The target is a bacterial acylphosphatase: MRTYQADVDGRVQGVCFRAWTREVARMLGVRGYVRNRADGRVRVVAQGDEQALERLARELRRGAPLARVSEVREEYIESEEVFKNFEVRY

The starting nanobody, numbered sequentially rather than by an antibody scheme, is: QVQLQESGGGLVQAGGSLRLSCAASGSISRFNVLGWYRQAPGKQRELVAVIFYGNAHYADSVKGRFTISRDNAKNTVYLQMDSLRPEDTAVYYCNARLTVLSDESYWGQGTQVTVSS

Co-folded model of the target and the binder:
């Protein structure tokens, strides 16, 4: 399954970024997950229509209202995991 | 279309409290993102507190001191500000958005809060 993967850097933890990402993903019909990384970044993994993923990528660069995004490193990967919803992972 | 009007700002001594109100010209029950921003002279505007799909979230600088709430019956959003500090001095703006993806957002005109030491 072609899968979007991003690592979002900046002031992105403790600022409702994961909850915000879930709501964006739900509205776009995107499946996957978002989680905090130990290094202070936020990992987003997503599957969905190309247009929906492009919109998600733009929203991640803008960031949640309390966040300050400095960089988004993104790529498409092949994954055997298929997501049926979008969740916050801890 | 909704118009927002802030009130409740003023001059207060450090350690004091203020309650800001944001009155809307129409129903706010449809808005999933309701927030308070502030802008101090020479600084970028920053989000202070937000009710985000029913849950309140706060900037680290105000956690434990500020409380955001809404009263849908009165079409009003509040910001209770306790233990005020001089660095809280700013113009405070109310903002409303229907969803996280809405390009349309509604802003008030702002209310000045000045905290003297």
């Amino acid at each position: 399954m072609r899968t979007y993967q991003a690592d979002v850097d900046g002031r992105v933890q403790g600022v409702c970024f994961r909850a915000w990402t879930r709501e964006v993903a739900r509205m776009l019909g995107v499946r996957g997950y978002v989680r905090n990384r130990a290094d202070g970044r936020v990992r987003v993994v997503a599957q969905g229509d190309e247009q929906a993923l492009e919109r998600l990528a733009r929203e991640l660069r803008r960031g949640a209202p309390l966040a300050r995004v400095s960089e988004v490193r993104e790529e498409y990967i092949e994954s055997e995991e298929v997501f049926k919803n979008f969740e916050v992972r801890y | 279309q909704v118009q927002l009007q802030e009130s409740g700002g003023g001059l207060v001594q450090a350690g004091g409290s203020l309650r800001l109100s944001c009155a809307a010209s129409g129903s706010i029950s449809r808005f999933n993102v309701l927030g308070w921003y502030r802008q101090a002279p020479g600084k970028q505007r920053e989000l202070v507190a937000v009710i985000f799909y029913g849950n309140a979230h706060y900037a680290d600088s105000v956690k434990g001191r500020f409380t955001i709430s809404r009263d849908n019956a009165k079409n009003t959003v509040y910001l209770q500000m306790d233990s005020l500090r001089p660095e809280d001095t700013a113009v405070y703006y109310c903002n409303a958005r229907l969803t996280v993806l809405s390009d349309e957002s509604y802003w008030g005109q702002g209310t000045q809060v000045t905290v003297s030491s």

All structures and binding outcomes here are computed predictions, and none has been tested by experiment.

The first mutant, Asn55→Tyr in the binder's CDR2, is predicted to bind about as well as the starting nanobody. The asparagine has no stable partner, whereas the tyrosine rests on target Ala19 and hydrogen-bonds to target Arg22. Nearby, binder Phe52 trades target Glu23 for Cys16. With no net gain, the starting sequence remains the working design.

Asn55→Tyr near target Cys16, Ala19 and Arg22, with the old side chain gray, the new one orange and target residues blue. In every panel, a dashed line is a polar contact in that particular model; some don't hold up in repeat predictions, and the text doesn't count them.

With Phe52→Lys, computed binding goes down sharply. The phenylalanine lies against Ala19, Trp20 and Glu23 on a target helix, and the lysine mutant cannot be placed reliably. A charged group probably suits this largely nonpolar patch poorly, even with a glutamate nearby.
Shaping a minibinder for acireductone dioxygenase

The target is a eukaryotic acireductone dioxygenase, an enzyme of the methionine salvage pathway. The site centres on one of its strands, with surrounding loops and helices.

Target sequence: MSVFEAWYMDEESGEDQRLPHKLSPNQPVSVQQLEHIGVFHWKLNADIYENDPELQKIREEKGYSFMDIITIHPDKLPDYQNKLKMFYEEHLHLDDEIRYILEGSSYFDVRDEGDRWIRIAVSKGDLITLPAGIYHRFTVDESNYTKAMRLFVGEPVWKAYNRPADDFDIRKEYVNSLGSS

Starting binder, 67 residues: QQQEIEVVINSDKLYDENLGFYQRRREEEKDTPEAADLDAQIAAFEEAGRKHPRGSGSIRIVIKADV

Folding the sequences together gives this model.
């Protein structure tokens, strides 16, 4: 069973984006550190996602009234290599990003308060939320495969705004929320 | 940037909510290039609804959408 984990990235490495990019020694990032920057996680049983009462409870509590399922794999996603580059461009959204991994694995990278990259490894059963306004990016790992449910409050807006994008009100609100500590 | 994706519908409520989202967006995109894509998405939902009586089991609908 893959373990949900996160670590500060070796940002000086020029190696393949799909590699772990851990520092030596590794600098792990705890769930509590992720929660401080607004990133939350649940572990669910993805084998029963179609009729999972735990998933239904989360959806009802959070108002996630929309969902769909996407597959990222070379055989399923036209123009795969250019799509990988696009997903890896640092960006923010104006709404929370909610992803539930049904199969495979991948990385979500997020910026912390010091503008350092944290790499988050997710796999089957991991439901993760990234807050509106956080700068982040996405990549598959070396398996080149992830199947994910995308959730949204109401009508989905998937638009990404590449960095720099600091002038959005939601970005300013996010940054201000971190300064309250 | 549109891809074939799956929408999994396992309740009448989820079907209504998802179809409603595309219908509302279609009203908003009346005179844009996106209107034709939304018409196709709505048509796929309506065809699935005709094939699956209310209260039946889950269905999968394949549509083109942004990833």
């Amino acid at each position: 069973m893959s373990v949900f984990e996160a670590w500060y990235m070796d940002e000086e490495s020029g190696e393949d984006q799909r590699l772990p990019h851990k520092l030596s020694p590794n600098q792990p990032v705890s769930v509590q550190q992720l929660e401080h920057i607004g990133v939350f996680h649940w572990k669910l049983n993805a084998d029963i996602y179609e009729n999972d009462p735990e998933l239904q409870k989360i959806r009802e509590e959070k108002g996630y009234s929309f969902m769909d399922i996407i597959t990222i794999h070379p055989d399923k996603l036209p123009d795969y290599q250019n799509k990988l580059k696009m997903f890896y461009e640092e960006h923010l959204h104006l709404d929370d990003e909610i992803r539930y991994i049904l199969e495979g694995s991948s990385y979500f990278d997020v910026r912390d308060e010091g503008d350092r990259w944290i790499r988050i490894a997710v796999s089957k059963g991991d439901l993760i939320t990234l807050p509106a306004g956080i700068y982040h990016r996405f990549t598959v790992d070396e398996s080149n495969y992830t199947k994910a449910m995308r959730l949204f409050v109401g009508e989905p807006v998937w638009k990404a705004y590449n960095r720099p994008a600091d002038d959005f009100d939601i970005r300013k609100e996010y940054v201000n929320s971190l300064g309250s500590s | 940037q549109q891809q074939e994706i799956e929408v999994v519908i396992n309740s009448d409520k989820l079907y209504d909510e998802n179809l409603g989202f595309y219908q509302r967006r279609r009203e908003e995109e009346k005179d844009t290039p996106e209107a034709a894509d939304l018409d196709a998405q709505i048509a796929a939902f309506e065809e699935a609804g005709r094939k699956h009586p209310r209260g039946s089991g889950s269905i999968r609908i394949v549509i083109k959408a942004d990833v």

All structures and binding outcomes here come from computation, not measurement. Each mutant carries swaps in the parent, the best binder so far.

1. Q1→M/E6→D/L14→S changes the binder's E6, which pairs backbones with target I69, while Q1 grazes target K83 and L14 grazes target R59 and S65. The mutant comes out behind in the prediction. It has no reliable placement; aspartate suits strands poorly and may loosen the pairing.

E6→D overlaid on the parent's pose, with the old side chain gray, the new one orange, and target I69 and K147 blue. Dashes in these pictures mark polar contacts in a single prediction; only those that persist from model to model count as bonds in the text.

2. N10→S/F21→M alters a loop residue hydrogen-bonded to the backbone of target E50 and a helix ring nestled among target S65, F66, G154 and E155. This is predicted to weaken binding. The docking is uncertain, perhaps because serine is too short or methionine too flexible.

...

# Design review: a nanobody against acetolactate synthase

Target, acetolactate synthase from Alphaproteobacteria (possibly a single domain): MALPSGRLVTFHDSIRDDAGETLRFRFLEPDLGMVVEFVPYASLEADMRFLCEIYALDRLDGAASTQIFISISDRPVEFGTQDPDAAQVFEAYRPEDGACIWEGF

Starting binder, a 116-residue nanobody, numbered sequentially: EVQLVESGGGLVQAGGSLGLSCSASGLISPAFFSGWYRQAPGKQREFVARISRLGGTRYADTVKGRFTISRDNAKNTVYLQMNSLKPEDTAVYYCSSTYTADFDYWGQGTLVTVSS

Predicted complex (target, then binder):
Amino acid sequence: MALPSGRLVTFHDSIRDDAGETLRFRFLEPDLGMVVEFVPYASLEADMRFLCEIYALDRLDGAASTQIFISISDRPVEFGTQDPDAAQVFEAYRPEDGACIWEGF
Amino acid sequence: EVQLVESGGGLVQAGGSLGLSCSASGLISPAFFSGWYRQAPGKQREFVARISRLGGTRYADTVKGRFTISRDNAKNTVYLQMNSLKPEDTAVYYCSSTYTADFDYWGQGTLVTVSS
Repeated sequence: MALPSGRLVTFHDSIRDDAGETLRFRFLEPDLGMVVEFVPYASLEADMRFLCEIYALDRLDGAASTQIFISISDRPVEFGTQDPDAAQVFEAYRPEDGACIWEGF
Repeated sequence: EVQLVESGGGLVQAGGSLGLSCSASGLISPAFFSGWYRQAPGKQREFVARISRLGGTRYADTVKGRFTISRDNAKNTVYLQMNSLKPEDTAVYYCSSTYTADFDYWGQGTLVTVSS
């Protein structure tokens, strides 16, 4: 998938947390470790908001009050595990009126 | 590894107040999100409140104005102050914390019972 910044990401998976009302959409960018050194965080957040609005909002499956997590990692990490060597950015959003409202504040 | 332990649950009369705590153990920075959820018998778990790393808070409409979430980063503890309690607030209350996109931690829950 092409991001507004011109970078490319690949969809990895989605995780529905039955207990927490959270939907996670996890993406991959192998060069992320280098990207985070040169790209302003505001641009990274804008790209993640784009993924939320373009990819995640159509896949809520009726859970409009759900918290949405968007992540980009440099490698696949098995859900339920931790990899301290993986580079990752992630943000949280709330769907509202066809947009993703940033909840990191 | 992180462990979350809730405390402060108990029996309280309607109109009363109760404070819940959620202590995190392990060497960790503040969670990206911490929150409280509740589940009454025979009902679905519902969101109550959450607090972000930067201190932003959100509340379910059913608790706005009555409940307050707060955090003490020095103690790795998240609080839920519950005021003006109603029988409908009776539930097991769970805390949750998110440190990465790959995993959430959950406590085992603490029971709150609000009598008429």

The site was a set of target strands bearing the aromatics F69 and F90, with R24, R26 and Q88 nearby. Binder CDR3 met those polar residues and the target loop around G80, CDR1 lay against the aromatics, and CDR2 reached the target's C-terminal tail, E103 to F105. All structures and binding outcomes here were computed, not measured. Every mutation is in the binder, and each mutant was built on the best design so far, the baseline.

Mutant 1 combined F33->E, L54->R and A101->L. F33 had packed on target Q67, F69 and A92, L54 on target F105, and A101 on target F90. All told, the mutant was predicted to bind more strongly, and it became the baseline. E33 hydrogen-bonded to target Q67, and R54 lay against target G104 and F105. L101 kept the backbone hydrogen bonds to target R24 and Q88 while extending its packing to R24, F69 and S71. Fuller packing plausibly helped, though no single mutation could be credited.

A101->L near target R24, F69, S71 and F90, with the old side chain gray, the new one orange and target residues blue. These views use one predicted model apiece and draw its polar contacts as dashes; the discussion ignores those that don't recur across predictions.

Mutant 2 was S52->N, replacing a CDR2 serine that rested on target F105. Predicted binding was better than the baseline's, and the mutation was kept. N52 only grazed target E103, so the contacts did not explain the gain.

Work item: Transcribe the records above from the line holding "Shaping a minibinder" down to the line holding "Folding the sequences", inclusive, without adding anything.

Expected answer:
Shaping a minibinder for acireductone dioxygenase

The target is a eukaryotic acireductone dioxygenase, an enzyme of the methionine salvage pathway. The site centres on one of its strands, with surrounding loops and helices.

Target sequence: MSVFEAWYMDEESGEDQRLPHKLSPNQPVSVQQLEHIGVFHWKLNADIYENDPELQKIREEKGYSFMDIITIHPDKLPDYQNKLKMFYEEHLHLDDEIRYILEGSSYFDVRDEGDRWIRIAVSKGDLITLPAGIYHRFTVDESNYTKAMRLFVGEPVWKAYNRPADDFDIRKEYVNSLGSS

Starting binder, 67 residues: QQQEIEVVINSDKLYDENLGFYQRRREEEKDTPEAADLDAQIAAFEEAGRKHPRGSGSIRIVIKADV

Folding the sequences together gives this model.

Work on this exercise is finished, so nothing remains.